United offered training to other companies and individuals in addition to their own pilots. It had been expensive, but worth it. The whole thing had run me about $12,000, but since I had been quoted about $25,000 I felt it was a steal. Others were paying $10,000 for a type-rating in a B-737, a very small jet compared with the DC-10, and I got not only the captain’s rating but a flight engineer’s rating as well. It was overkill on my part, but after the comment by the Wien personnel guy, I knew it’d been worth it. Women were still not generally considered desirable as airline pilots and I wanted something extra to offer.
In any case, goodbyes were said and arrangements made to have the car picked up at San Francisco Airport in a day or two, and I was off.

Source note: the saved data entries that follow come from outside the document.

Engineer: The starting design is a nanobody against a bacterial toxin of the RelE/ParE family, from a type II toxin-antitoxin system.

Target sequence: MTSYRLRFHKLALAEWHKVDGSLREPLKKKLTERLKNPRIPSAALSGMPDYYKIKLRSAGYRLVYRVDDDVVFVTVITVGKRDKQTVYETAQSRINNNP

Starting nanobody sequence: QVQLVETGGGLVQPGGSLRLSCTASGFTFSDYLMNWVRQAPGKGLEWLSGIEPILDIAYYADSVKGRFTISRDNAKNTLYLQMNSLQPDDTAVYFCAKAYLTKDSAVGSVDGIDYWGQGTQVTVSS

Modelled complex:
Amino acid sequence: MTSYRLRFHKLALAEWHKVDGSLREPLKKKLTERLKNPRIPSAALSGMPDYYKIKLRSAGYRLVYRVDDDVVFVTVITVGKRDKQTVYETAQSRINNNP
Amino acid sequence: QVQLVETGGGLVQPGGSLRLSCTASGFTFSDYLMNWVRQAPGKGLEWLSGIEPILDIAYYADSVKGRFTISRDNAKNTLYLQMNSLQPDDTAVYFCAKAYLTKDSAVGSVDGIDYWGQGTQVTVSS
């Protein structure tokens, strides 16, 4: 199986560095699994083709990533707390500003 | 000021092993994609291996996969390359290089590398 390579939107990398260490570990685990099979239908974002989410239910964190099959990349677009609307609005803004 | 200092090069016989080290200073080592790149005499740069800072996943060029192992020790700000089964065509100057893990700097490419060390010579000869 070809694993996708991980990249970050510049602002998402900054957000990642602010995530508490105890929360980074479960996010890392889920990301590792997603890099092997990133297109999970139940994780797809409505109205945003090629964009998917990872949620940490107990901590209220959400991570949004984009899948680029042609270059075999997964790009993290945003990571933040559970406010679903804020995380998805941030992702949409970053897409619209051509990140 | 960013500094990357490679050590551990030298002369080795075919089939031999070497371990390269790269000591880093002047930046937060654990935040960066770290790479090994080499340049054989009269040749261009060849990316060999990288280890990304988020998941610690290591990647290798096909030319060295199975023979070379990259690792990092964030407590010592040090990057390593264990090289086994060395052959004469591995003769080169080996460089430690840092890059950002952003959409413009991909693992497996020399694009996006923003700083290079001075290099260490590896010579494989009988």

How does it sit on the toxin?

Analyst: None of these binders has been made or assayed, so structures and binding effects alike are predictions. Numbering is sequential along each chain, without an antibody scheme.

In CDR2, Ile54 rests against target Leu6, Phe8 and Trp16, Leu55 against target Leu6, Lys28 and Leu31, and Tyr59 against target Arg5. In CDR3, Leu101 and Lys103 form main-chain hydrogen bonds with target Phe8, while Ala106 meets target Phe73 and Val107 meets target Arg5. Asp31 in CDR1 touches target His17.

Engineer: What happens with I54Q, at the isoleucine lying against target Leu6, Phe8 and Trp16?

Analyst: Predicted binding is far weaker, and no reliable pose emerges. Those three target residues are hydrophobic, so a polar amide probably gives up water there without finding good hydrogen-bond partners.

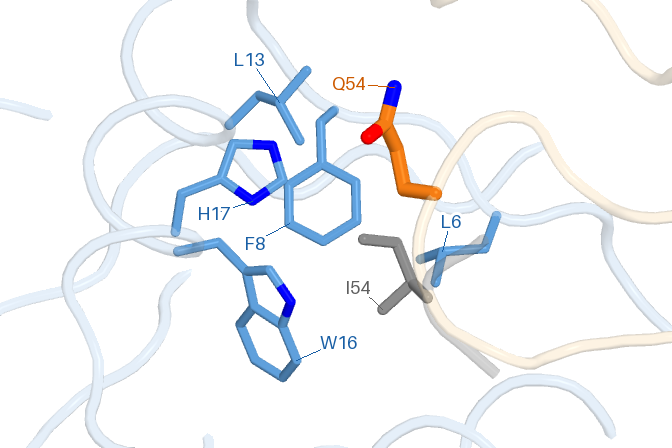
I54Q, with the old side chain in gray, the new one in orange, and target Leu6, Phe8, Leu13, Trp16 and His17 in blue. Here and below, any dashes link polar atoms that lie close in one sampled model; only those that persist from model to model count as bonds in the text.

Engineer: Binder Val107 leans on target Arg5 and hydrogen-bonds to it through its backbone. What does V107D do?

I didn’t get off to a very good start, though. About an hour or so north of Fresno, the car quit. This was not good. I mean, this really, really was not good.
The car was packed to the gills with my few possessions. I’d had a piano, but sold it to another pilot as I didn’t want to mess with trying to transport it. Absolutely everything else I owned was jammed into that car. I’d never accumulated much, or wanted to. I’d already moved five times in the past three years. My goal was to never have more than I could pack into a single car.
I managed to get the car off the highway and onto the shoulder. I waited for someone to stop, and fortunately didn’t have to wait long. A man I estimated to be in his early forties soon pulled over.
“Not good,” he said cheerfully. That’s not what I was hoping to hear, actually.
“What is it?” I asked. I know absolutely nothing about cars.
“Broken timing belt.” You’re not going anywhere.
As I said, this was not good.
“Where you headed?” he asked.
“Alaska,” but I’ll settle for San Francisco Airport. It was my good fortune that he was headed that direction anyway, and not only got me to the airport, but took me around the back side of the airfield where Tigers had their hangar. I’d had to leave the car, full of my worldly possessions, right where it quit.
I was later able to convince the friend who’d loaned me the car, along with a second Inland pilot, to rescue my stuff and get it onto another Tigers’ flight. Talk about an imposition, but they were great guys and they helped me out. I got my things just a few weeks later, as soon as they were able to manage it.
My friend was obviously annoyed about the expense and inconvenience of the breakdown, but he didn’t consider it my fault and wouldn’t even let me pay for the repair, which of course I offered to do. I felt just terrible about the whole thing, especially the enormous inconvenience it caused for him.
In any case, I made my Tigers flight and as we approached Anchorage my nose was glued to the window. Dawn was just breaking and the view flying over the Prince William Sound was spectacular. We flew right down Turnagain Arm, allegedly named by explorer Captain James Cook who, upon reaching the water’s end, announced it was time to “turn again.” On my previous trip to Alaska for my job interview there had been overcast skies the entire way and I never saw anything until we landed. I was just there overnight. This was my first good look at the new state I was to call “home” and I was immediately smitten by this beautiful and rugged place.
Friends who had lived in Alaska before told me people decide one of two things very quickly: either they love living there or they hate it. I knew immediately I would love it.